== Exercise description ==
For the material that follows, list every line containing the word "single".

···

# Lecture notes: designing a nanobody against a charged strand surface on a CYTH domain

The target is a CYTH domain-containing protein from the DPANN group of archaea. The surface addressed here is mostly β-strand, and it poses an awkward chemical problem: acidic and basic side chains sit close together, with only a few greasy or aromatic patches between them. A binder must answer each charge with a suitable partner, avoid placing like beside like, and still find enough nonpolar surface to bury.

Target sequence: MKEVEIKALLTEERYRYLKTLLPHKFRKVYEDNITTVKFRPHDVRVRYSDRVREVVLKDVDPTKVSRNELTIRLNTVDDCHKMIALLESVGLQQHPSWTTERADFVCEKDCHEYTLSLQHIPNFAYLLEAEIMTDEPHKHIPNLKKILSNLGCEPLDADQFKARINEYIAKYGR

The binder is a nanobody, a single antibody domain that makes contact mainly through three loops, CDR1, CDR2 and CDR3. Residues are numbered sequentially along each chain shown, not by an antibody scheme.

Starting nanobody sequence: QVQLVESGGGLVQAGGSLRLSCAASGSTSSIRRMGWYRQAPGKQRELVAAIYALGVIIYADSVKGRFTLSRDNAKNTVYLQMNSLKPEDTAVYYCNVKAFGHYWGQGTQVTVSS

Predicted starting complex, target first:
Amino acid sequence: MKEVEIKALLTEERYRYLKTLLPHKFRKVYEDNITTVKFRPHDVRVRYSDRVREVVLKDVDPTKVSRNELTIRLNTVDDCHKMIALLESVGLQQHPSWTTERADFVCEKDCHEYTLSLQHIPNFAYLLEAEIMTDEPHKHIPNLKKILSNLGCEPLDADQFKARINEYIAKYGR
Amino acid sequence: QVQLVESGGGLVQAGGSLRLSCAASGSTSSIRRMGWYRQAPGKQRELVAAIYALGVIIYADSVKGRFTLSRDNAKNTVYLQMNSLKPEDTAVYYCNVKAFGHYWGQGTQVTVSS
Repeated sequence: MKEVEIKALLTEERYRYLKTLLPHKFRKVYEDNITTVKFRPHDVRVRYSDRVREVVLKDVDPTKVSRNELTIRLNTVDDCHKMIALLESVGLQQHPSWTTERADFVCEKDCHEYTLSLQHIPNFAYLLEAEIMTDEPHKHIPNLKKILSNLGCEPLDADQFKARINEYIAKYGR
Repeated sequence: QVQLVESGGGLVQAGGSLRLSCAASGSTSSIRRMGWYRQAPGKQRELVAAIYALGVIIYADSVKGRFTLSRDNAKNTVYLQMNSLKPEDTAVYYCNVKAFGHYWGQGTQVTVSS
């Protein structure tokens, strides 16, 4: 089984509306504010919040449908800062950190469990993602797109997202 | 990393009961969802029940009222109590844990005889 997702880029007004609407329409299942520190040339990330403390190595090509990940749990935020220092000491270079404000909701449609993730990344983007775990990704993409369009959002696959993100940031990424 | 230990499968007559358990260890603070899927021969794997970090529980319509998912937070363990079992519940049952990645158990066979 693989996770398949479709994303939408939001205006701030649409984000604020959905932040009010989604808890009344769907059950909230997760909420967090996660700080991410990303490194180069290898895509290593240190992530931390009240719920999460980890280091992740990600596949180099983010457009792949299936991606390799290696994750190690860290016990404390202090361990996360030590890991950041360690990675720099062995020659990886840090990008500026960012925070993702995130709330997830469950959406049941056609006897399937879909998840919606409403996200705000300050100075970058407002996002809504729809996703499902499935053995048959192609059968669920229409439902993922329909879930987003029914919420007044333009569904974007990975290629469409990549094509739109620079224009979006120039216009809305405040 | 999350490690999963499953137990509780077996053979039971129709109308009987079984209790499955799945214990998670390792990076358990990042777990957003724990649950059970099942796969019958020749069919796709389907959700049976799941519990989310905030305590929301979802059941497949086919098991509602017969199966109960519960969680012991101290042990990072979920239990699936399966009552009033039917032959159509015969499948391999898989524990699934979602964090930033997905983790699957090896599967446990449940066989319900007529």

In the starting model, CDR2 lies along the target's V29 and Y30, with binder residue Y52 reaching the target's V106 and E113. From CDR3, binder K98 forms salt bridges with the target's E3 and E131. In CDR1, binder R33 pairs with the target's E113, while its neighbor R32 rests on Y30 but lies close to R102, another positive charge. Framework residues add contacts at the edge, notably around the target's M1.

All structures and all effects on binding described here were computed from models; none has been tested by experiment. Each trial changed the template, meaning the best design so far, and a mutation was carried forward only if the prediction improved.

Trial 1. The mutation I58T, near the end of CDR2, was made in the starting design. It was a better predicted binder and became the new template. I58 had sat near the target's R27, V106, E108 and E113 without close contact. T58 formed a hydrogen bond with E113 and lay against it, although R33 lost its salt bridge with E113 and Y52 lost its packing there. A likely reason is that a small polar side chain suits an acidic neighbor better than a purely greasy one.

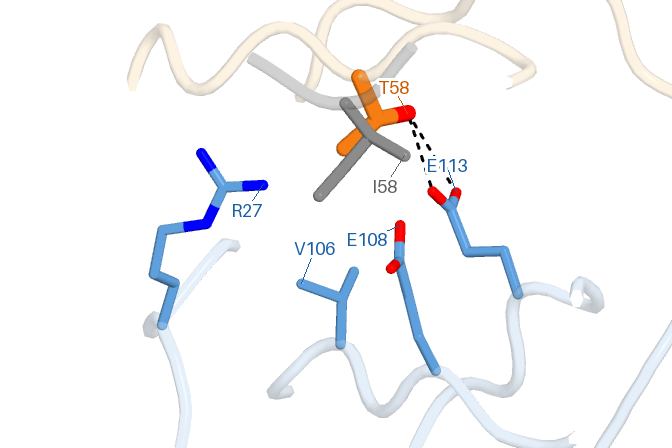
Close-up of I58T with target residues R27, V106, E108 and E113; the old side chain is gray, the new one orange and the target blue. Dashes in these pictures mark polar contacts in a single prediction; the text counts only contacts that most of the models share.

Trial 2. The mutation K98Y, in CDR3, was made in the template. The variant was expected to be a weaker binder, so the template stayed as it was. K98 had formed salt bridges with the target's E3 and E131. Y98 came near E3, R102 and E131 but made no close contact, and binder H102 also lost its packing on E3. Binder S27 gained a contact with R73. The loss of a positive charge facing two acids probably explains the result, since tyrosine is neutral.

···

== Result of this exercise ==
The binder is a nanobody, a single antibody domain that makes contact mainly through three loops, CDR1, CDR2 and CDR3. Residues are numbered sequentially along each chain shown, not by an antibody scheme.
Close-up of I58T with target residues R27, V106, E108 and E113; the old side chain is gray, the new one orange and the target blue. Dashes in these pictures mark polar contacts in a single prediction; the text counts only contacts that most of the models share.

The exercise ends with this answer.